Creatives rely on copyright law to protect their work and make a living from it. Most generative AI models – whether they’re creating text, music, images or video — are trained on publicly available data. As such, questions around training data and ownership are still being debated.
For video creators, this matters as a practical risk. If you’re using AI-generated content in professional or commercial work, you need to understand what you can safely publish, monetize, or deliver to clients. Knowing where ownership isn’t clear helps you decide when you can use AI output for a reference or a draft, and when it’s maybe better to use licensed assets or original material instead.
The regulation around AI is constantly evolving, and rules vary by platform, region, and use case. In practice, ownership often comes down to how much human input is involved and how the content is used. If you’re publishing work professionally, it also helps to understand what counts as commercial use and how licensing applies across different types of creative assets.
Working with AI’s limits
Getting usable results often takes iteration, testing, and small adjustments. Understanding how AI image tools work, from prompt structure to edits and references, makes the trial-and-error process more efficient over time.
Clear, specific prompting is one of the most effective ways to reduce bias, improve representation, and get results that match your intent.
Even then, the results may not work for you.
How creators actually use AI in their workflows today
Audiences are more aware of AI-generated content now, and they often expect to see clear human input, effort, and creative direction behind the work.
For video creators specifically, AI is increasingly used to generate visual starting points that can then be refined, animated, or folded into larger projects.

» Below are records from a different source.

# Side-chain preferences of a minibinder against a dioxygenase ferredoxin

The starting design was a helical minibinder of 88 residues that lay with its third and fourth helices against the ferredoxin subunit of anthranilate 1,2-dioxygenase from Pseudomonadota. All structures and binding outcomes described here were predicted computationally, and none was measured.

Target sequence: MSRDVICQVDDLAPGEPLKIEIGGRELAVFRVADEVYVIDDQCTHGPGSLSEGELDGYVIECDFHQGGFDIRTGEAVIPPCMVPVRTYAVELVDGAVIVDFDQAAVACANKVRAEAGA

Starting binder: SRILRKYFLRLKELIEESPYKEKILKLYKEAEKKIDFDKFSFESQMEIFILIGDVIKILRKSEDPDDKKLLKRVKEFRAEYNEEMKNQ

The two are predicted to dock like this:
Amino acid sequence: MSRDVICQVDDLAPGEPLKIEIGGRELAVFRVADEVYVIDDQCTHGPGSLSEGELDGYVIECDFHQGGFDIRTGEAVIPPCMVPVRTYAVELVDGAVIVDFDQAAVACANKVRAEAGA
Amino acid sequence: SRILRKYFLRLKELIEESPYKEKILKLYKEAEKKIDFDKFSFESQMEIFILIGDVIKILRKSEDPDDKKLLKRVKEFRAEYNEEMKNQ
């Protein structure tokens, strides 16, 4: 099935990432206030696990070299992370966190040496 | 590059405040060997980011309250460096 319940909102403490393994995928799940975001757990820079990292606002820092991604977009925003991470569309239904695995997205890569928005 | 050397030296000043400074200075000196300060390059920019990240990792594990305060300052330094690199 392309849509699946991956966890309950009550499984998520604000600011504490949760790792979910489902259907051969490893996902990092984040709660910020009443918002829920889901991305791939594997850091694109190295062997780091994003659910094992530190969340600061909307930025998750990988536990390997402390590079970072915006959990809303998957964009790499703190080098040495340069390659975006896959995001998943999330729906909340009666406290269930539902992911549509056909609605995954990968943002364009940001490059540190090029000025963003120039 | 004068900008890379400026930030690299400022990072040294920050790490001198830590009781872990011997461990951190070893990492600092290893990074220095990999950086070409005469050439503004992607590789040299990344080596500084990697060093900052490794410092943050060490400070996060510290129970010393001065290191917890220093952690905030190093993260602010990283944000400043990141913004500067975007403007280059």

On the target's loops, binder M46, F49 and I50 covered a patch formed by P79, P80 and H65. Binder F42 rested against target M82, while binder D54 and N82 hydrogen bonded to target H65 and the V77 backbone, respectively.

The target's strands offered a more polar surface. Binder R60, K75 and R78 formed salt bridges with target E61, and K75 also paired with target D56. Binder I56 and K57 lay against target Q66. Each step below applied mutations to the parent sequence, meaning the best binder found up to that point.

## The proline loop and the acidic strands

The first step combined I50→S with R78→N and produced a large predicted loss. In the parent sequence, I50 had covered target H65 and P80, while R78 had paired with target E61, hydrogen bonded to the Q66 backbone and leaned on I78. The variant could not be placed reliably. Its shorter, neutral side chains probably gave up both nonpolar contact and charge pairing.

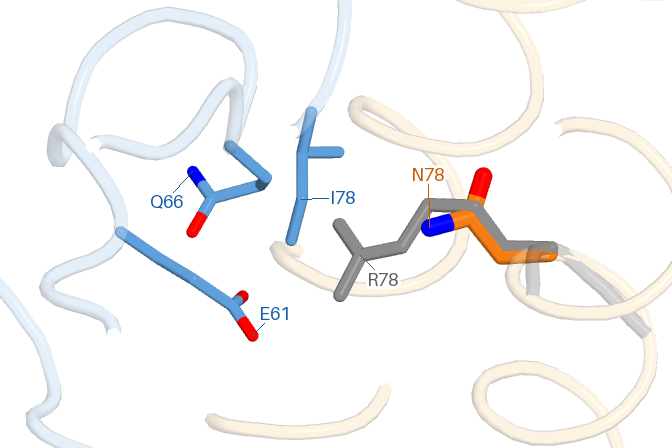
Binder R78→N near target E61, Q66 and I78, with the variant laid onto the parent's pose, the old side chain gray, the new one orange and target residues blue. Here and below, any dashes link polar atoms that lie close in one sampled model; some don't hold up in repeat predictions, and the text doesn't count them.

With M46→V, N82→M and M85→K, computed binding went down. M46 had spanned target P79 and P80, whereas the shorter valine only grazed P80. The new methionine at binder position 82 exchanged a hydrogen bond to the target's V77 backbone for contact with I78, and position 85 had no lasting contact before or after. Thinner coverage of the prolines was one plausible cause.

But visual exploration is only one way that creators use AI tools. They can be used at all stages of the workflow, at the beginning when you’re writing scripts or planning shots, and also later when you’re working through edits, creating alternate versions, or making fixes before a final export. On Artlist, AI is used to support real creative work, from smarter search to tools that help you explore, generate visuals, and edit your work more efficiently using multiple image and video models that are updated as the newer models are released.

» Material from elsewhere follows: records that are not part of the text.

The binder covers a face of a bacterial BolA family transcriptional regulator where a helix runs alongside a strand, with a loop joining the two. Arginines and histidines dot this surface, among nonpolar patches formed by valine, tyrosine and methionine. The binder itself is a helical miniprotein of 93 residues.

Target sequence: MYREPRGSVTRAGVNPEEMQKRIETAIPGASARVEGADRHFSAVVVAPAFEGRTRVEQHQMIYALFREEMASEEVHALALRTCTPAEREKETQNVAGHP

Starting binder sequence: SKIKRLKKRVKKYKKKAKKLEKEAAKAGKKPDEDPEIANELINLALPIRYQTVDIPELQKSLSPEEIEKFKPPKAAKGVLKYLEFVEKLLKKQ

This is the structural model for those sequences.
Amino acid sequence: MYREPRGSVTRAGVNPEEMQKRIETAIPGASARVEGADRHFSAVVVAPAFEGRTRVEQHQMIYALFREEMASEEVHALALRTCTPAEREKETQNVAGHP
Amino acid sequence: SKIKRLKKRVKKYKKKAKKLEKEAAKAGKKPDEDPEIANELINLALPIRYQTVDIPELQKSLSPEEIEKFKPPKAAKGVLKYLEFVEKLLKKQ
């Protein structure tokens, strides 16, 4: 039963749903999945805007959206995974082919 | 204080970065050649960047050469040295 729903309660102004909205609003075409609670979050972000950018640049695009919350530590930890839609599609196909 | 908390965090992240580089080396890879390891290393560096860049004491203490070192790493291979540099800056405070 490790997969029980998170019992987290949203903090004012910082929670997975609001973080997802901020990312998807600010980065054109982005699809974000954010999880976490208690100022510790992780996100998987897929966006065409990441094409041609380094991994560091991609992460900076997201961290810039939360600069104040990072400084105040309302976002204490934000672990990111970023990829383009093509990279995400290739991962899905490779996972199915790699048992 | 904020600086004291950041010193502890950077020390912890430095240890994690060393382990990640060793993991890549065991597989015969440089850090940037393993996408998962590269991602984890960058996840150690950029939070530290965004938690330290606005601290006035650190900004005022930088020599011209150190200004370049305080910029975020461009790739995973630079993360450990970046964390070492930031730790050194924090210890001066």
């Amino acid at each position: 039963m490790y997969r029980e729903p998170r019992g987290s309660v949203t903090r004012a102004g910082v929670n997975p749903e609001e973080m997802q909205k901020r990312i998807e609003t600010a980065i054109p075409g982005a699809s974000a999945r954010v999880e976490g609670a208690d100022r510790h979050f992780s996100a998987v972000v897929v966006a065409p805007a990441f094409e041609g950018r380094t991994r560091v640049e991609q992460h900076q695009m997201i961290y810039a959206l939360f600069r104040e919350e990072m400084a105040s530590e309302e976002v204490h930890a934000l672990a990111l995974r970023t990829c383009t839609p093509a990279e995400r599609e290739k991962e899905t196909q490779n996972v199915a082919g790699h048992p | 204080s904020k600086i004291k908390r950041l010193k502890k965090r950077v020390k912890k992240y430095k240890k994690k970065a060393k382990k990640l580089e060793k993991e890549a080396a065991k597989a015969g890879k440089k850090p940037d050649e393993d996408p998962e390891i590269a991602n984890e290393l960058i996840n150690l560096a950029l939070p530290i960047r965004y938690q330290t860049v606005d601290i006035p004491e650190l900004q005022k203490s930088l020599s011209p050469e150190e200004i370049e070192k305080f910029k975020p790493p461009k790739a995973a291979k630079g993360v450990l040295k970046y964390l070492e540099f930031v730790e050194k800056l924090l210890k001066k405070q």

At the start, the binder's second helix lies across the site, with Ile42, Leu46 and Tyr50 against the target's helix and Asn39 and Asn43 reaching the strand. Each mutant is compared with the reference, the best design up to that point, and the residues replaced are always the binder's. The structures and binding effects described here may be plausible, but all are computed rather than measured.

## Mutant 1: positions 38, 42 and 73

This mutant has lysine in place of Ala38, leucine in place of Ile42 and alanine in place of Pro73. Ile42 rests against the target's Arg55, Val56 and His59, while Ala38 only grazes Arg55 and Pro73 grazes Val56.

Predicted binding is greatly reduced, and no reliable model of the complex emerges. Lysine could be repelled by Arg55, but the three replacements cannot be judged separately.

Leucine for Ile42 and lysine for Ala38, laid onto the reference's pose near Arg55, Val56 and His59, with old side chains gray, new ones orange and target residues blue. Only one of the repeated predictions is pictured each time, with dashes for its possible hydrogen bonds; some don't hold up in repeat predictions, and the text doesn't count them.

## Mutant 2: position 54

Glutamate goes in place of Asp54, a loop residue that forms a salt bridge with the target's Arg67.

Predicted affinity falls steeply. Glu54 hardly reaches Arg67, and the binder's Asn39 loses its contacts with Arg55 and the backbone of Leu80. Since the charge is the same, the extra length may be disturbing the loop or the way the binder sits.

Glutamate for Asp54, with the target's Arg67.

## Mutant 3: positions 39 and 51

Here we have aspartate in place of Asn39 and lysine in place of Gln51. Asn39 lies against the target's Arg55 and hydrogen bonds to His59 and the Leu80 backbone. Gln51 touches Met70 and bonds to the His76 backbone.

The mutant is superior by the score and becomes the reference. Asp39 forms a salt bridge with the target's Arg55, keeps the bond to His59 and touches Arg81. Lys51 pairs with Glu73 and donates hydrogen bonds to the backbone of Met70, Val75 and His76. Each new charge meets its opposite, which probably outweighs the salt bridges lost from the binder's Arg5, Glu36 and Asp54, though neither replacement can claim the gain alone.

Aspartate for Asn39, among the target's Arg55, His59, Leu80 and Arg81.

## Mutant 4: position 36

Inspiration at your fingertips
When you’re stuck or need to explore new directions, AI can help you generate starting points quickly. Creators often use AI tools to ask broad, exploratory questions early on, especially when planning shoots, researching locations, or shaping an idea.
For example, you could use AI to generate:
- Character names
- Scripts in different styles, tone, or formats
- Dialogue based on specific scenarios
- Titles and captions
- Brand campaigns
- Descriptions for catalogs or award submissions
- Social media posts
Get AI to do the heavy lifting
AI tools are really useful at handling first drafts and creating rough outlines, not too much when they’re left to make the final creative choices. For video creators, this could mean using AI tools to outline scripts, sketch a rough shot sequence, or think through pacing before editing. Using AI to do these things will do more than just speed things up, it’s also giving you a zoomed out view of what works, what doesn’t, and what’s a good direction to go in.

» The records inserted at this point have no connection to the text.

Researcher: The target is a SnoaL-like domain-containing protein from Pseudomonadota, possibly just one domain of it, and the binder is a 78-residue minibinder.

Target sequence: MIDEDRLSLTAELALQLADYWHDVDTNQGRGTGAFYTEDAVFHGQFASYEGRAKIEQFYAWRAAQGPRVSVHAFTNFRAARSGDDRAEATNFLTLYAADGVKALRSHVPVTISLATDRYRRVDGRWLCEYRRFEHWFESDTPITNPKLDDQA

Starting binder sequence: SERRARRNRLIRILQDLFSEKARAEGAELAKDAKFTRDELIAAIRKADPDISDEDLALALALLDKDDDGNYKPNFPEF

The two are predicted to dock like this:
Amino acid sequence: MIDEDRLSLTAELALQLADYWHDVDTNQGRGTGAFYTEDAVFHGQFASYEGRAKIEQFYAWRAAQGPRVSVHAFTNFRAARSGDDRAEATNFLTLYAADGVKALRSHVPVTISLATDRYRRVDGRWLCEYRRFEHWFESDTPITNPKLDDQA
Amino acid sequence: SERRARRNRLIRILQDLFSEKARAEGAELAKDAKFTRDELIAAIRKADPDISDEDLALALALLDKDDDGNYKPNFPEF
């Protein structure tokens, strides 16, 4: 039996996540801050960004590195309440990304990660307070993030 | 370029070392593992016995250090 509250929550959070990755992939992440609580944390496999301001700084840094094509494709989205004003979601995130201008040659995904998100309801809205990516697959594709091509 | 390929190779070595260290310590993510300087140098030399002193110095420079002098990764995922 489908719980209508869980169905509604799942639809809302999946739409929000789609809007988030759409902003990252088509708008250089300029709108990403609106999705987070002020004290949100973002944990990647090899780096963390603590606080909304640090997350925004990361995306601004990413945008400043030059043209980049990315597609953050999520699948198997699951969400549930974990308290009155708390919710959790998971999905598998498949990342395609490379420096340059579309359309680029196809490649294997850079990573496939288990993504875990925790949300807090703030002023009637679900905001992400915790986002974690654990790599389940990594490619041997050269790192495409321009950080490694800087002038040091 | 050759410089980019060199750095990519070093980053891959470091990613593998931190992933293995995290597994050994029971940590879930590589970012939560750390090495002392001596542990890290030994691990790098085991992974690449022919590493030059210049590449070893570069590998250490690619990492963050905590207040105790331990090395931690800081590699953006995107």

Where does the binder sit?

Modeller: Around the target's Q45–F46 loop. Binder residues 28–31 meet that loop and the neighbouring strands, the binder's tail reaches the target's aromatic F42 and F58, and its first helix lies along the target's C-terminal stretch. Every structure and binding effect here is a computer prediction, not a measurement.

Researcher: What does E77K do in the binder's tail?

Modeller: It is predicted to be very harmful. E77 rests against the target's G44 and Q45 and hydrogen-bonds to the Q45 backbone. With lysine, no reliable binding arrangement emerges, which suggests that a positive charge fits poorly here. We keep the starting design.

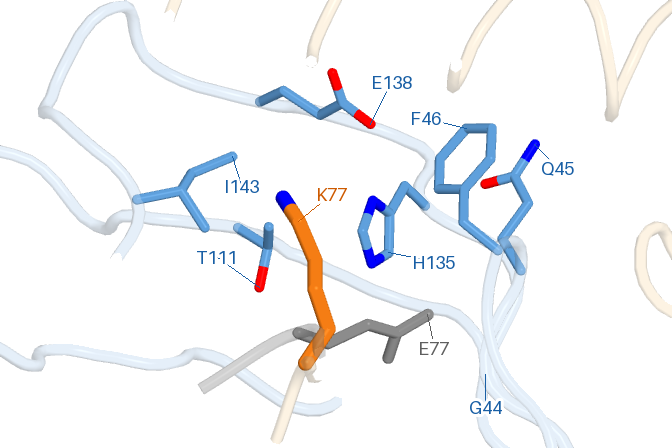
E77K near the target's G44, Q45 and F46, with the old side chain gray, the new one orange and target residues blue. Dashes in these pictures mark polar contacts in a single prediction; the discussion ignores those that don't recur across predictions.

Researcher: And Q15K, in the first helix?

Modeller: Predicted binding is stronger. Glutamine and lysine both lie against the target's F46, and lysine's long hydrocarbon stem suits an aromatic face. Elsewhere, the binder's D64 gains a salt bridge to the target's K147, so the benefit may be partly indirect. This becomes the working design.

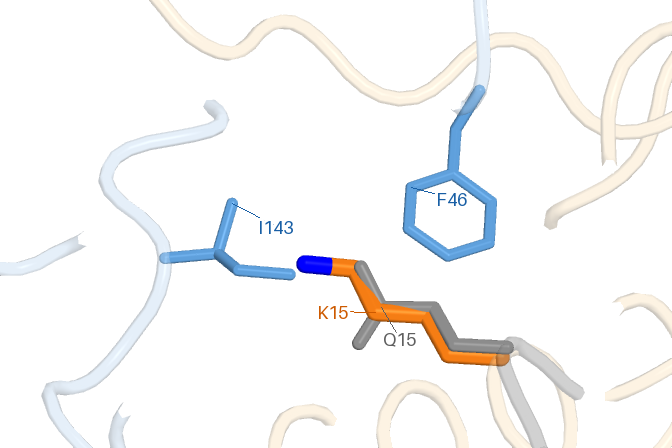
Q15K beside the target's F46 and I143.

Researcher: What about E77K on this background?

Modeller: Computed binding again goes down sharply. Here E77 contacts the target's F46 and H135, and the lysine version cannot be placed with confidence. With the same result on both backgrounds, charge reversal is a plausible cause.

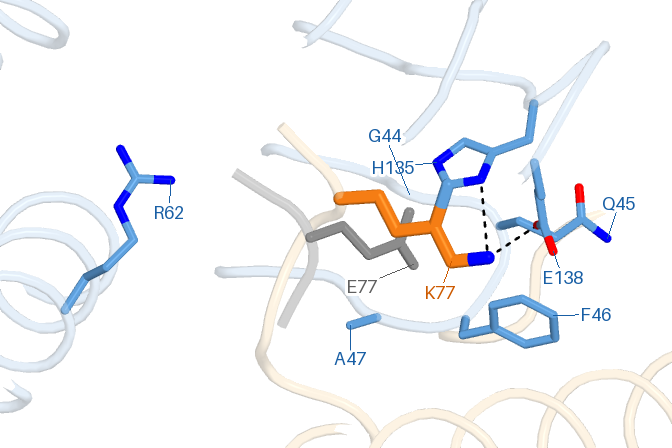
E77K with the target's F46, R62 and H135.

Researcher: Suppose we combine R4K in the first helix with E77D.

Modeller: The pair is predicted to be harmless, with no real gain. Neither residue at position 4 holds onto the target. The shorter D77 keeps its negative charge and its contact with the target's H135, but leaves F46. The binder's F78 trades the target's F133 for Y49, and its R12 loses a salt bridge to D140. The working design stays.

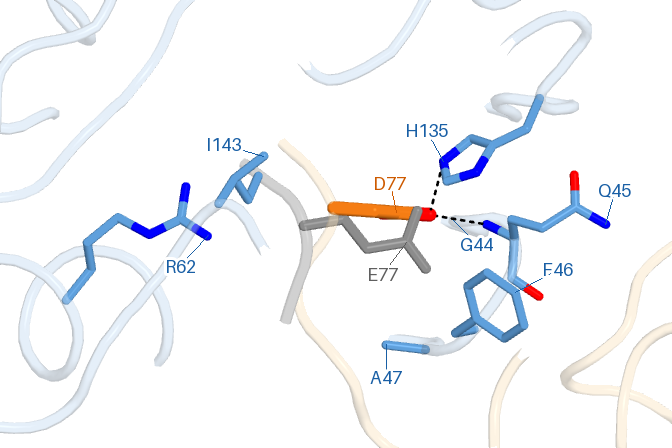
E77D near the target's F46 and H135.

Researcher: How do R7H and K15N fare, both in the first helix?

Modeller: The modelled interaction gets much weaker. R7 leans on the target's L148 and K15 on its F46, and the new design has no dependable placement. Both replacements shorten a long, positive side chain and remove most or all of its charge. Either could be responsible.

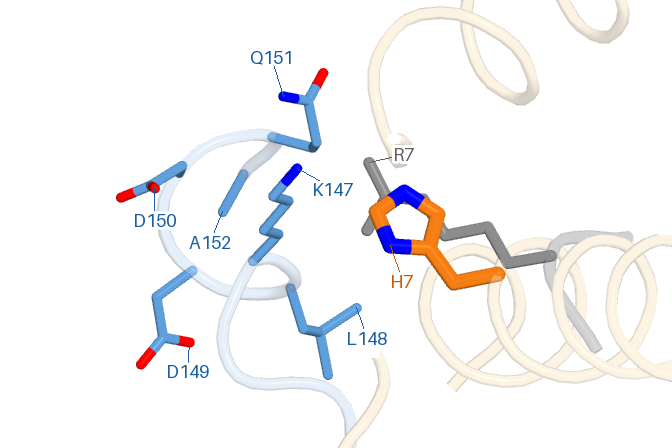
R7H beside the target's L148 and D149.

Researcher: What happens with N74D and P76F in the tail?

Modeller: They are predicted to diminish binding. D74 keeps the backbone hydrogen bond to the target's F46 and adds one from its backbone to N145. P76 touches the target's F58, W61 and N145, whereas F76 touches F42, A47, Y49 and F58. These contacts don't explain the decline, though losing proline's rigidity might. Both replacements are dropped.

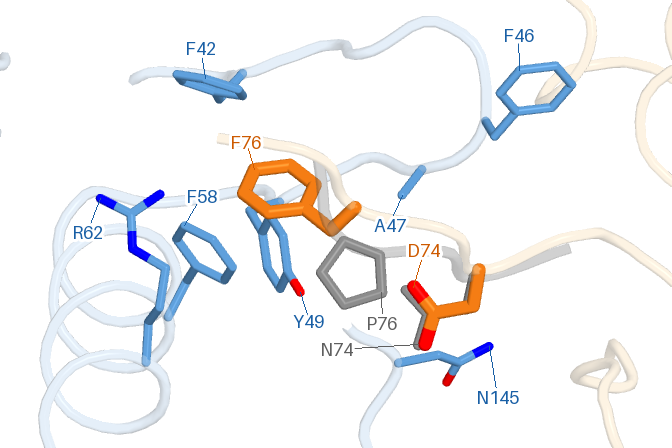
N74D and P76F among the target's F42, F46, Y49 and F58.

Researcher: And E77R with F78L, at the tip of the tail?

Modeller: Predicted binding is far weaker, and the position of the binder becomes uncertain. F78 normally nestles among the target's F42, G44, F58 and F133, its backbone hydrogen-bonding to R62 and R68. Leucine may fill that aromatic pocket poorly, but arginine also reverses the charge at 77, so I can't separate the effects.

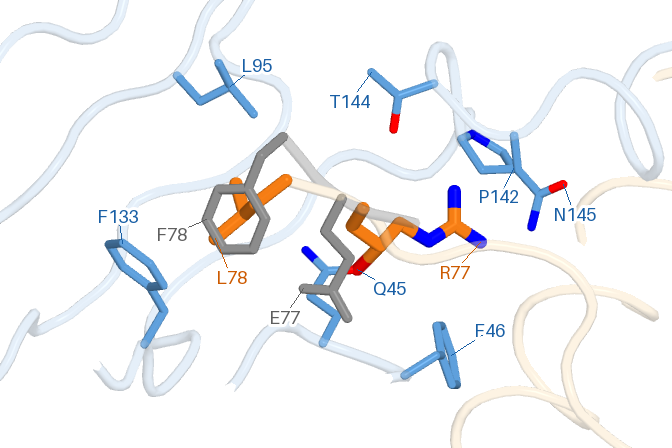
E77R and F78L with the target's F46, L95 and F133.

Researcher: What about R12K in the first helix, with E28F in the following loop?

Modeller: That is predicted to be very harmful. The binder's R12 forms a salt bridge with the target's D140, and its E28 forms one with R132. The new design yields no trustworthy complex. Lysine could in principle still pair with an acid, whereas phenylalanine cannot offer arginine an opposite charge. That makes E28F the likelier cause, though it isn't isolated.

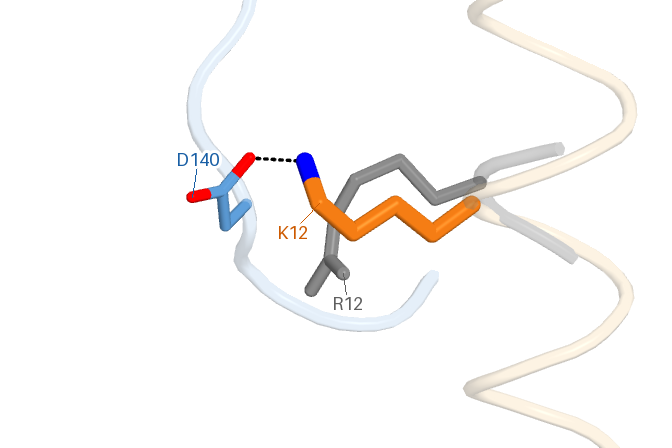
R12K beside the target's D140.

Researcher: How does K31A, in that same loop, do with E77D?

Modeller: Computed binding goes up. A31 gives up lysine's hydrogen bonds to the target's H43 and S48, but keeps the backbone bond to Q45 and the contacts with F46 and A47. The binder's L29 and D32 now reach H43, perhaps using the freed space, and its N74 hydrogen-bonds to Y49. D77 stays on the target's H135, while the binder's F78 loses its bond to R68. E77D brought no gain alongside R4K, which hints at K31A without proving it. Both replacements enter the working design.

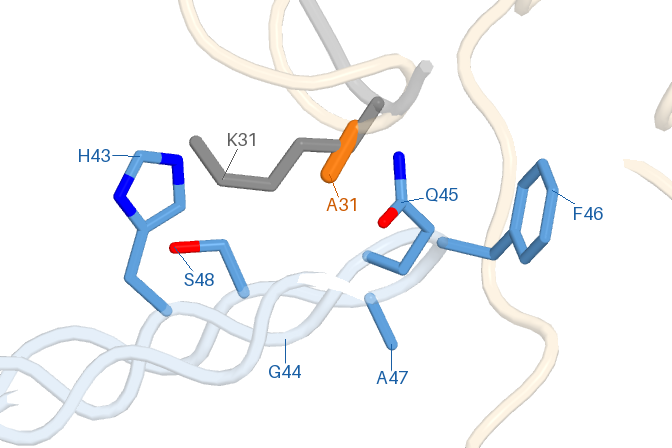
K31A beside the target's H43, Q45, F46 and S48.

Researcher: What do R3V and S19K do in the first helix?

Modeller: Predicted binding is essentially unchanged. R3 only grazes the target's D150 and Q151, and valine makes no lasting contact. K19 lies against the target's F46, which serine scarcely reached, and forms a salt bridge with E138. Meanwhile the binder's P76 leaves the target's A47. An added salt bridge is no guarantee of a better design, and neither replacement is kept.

Of course, you still need to edit, refine, and review the result, but using AI can save time at the early stages.
Working with AI, not around it
Generative AI is now part of everyday creative work. For most video creators, it’s another tool in the process, used to explore ideas, test directions, and move faster through the early stages without compromising creativity.
The most effective workflows treat AI as a support system, not a source of truth. The best results come from knowing how to guide the tools, review the output, and decide when human input matters most.
Used strategically, AI tools can help video creators to make decisions earlier, test ideas faster, and avoid spending time on concepts that aren’t going to work. The true value of using AI tools is in the clarity, not the automation. When AI supports your thinking instead of replacing it, it becomes a solid part of the video creation workflow.